Financial Advisor

Corporate Governance
Updated Apr 2026

A professional who provides clients with financial guidance on investments, retirement, insurance, taxes, and overall financial planning.

What is Financial Advisor?

A financial advisor is a broadly used term for professionals who provide financial guidance to individuals and families, covering areas such as investment management, retirement planning, insurance needs, tax strategies, and estate planning. The term is not regulated in the US — anyone can use it — so consumers must look for credentials (CFP, CFA), fiduciary status, and compensation structure to evaluate an advisor's qualifications and conflicts. Registered Investment Advisors (RIAs) are regulated by the SEC or state regulators and must act as fiduciaries. Broker-dealers follow a suitability standard, which only requires recommendations be suitable — not necessarily in the client's best interest.
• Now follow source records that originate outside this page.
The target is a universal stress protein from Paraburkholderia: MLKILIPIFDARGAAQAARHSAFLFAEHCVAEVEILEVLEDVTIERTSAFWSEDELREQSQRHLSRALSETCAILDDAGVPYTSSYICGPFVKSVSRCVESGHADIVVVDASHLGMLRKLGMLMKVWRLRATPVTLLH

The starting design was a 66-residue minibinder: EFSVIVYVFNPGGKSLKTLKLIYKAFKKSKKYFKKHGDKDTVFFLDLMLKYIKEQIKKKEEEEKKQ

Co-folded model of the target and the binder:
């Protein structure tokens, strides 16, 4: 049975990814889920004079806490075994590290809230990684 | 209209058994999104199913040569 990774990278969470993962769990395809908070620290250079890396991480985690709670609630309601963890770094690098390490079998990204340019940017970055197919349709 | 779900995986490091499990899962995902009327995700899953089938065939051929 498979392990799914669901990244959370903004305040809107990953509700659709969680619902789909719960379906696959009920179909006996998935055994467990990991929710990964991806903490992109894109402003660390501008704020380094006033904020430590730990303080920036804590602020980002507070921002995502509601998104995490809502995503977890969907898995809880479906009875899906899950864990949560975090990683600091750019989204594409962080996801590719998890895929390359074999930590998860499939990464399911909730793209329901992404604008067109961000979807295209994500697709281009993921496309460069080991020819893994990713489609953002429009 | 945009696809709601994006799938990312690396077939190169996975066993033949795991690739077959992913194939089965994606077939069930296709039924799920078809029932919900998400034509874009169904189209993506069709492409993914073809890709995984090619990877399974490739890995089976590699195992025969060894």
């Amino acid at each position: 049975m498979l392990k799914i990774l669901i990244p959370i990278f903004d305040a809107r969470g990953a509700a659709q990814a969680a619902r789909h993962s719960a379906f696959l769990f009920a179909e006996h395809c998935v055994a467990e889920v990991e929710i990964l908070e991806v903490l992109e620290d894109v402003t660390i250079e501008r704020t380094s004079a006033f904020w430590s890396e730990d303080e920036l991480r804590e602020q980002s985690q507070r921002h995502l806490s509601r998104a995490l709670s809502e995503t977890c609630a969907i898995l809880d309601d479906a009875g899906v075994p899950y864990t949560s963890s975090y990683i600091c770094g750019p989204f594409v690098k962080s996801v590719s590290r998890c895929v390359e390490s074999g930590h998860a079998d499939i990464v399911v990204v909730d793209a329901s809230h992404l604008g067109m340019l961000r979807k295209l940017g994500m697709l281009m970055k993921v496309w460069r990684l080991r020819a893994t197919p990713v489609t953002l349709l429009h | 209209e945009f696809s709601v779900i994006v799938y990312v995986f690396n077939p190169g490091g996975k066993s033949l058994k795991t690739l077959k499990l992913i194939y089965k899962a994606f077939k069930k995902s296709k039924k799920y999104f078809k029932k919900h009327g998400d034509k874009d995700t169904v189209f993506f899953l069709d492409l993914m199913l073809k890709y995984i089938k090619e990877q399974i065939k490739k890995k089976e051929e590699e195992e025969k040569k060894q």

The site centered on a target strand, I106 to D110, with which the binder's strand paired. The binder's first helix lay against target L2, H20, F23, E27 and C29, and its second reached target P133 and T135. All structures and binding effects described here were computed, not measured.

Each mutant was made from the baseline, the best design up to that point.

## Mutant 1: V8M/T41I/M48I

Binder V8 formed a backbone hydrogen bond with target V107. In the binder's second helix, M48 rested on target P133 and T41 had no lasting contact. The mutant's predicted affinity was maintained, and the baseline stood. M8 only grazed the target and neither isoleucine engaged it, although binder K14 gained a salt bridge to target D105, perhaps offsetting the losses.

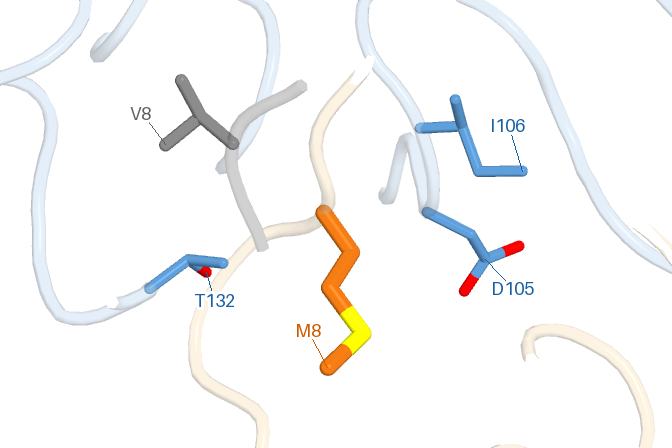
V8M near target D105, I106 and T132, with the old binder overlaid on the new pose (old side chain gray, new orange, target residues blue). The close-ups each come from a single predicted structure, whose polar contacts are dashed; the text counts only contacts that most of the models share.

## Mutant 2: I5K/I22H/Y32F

The SEC's Regulation Best Interest (Reg BI), effective 2020, raised standards for broker-dealers but stops short of full fiduciary duty.

Example

Example

A couple approaching retirement interviews two 'financial advisors.' Advisor A is a registered investment advisor (RIA) charging 1% of assets annually, legally required to act as a fiduciary. Advisor B is a broker-dealer representative earning commissions on products sold, held to a suitability standard. The difference matters significantly: Advisor A must recommend the best available fund; Advisor B may recommend a more expensive fund that pays higher commissions.